- St Margaret’s Church
- 52°28′43.6″N 1°55′22.5″W﻿ / ﻿52.478778°N 1.922917°W
- Location: Birmingham
- Country: England
- Denomination: Church of England

History
- Dedication: Margaret of Antioch
- Consecrated: 2 October 1875

Architecture
- Architect: Frank Barlow Osborn
- Groundbreaking: 9 May 1874
- Completed: 1875
- Construction cost: £5,000
- Closed: 1957
- Demolished: circa 1957

Specifications
- Capacity: 720 persons
- Length: 80.5 feet (24.5 m)
- Width: 40 feet (12 m)
- Height: 60 feet (18 m)

= St Margaret's Church, Ladywood =

St Margaret's Church, Ledsam Street, Ladywood is a former Church of England parish church in Birmingham, England.

==History==

The foundation stone was laid on Saturday 9 May 1874 by the Bishop of Worcester. It was designed by Frank Barlow Osborn and erected by Wilson and Sons of Wandsworth. It was consecrated on 2 October 1875 by the Bishop of Worcester, Henry Philpott.

A parish was assigned out of St John's Church, Ladywood in 1876.

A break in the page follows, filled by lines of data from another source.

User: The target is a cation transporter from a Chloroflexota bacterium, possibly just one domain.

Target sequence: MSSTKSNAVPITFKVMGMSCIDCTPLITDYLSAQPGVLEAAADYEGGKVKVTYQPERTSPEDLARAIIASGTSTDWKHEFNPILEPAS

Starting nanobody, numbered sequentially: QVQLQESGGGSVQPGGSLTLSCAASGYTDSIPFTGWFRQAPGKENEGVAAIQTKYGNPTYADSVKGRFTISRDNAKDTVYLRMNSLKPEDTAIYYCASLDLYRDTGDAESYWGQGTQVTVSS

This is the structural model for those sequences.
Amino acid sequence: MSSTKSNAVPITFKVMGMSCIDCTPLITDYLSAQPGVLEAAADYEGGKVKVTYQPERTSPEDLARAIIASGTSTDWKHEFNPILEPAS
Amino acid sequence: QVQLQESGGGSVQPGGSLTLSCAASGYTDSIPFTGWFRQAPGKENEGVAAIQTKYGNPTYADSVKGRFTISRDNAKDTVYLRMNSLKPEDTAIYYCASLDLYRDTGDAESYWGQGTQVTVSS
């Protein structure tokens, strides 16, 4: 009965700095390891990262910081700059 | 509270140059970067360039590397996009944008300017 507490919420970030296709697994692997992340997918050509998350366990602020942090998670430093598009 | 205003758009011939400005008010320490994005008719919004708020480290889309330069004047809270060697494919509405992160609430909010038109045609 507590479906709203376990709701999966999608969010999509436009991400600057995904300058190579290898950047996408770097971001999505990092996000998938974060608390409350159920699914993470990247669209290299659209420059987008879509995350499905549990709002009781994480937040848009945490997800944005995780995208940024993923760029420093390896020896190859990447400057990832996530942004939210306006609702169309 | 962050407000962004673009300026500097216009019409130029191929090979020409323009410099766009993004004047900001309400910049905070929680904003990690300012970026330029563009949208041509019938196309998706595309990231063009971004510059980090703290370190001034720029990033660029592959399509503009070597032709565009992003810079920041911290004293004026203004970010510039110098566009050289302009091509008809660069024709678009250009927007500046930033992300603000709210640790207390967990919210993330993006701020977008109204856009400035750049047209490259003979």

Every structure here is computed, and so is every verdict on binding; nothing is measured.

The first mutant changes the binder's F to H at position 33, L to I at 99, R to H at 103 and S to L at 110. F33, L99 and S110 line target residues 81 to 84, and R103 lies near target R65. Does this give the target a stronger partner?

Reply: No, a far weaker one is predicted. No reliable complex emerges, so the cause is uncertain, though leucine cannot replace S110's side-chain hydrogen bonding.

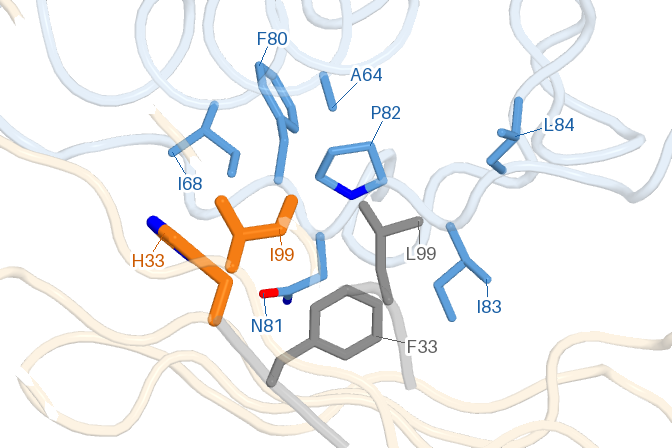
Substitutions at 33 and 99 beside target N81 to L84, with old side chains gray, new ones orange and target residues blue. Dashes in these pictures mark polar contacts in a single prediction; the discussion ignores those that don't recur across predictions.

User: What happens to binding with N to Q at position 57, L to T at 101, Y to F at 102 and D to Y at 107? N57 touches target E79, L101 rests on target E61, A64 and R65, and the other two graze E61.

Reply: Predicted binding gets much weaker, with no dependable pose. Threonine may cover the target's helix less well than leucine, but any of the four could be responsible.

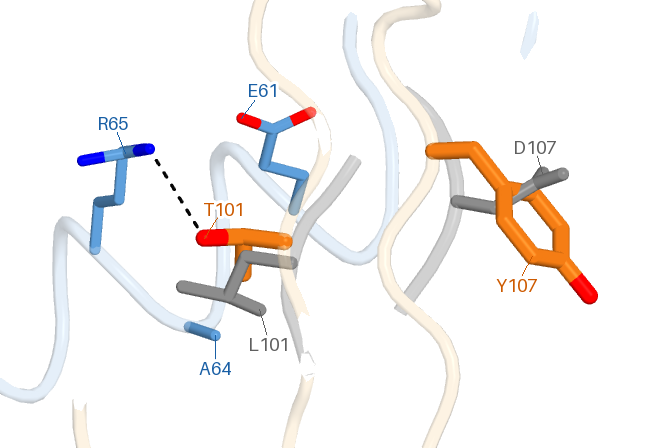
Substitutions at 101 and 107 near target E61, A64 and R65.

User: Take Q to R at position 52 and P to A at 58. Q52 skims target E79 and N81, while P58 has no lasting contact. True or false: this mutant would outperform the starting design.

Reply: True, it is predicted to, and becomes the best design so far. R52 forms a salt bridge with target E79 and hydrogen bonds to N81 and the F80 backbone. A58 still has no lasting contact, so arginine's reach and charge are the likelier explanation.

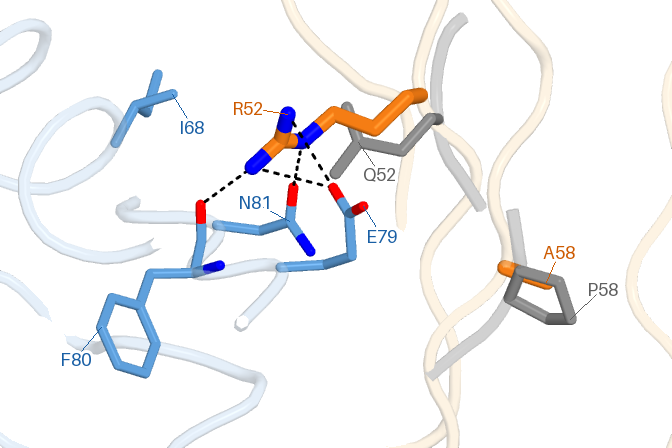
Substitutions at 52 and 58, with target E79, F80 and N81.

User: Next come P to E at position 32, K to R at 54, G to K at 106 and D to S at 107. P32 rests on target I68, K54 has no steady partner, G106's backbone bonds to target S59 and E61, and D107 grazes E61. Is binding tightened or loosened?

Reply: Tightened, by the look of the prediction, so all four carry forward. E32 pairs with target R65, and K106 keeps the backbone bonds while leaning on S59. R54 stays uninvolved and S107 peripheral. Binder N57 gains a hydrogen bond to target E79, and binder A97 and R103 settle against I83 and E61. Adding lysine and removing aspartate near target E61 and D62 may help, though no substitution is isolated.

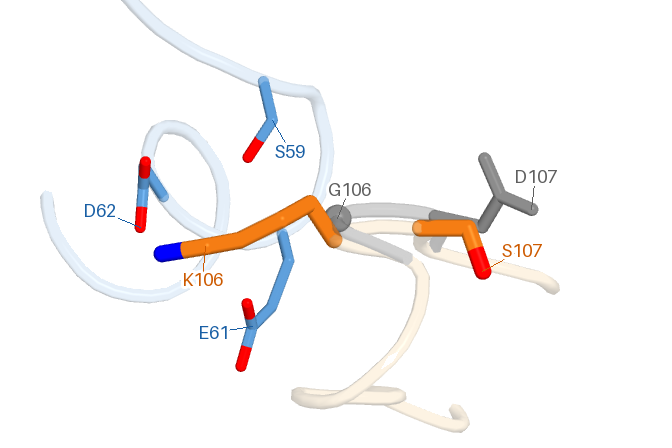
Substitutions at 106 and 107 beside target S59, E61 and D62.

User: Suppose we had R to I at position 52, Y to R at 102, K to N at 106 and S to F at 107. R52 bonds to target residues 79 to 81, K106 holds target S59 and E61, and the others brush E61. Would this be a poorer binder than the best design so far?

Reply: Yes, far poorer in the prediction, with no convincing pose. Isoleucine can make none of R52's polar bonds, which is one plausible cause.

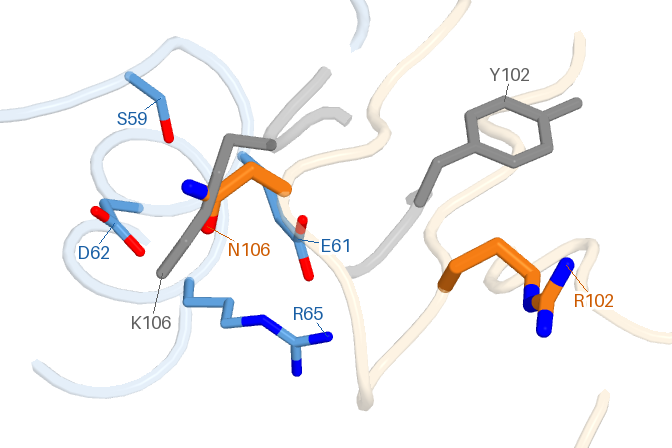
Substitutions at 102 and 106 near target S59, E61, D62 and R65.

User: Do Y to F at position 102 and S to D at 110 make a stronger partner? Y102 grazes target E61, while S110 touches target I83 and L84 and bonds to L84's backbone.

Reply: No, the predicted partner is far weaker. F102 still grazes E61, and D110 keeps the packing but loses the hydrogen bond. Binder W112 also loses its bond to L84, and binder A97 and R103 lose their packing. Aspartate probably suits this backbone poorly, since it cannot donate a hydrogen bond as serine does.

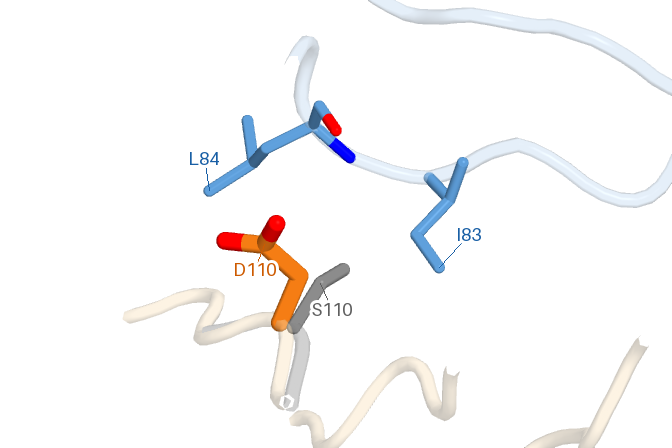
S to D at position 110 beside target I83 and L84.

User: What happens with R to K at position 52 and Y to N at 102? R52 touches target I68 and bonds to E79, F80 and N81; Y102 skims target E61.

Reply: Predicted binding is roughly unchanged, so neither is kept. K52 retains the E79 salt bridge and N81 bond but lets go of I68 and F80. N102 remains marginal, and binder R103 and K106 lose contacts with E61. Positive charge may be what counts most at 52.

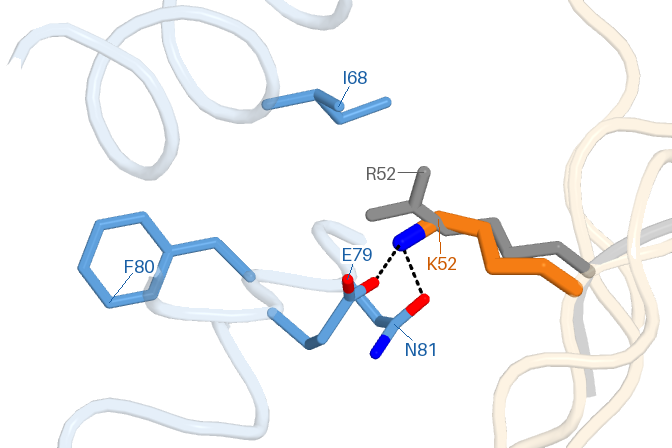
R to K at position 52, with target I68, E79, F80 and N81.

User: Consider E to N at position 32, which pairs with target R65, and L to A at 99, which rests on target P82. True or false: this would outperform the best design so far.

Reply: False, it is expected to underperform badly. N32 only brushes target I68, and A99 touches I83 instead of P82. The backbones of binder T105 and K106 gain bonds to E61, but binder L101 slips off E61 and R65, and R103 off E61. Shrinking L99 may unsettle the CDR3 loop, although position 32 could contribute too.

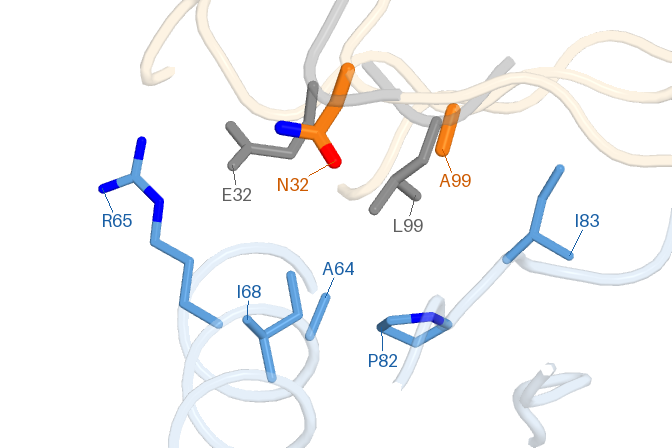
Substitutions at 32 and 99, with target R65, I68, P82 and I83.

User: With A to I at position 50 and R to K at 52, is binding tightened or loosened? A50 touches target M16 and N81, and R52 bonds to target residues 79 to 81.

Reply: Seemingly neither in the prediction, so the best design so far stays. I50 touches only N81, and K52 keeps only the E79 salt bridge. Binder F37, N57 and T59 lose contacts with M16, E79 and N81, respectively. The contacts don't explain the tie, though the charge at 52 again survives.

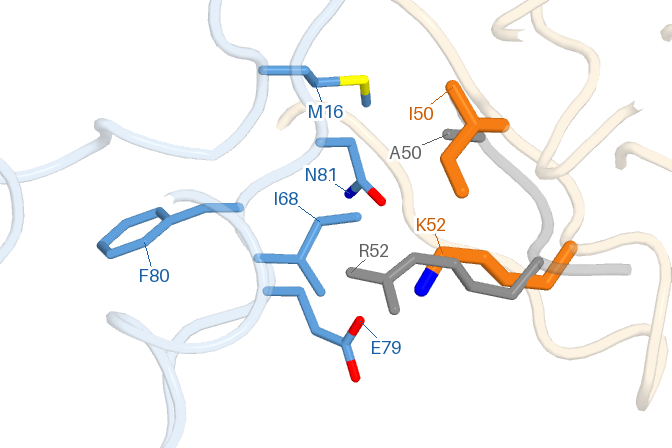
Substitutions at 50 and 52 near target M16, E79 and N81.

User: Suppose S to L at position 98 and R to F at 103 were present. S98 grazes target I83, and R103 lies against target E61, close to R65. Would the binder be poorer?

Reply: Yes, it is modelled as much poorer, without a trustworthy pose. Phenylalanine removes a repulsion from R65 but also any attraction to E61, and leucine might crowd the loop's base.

In 1957 the church was closed, and demolished shortly afterwards. The high altar went to St Paul's Church, Grove Park, Chiswick.

==Organ==

An organ by Noble was installed. A specification of the organ can be found on the National Pipe Organ Register. When St Margaret's Church closed in 1957, the organ was given to St Chad's Church, Rubery, Worcestershire.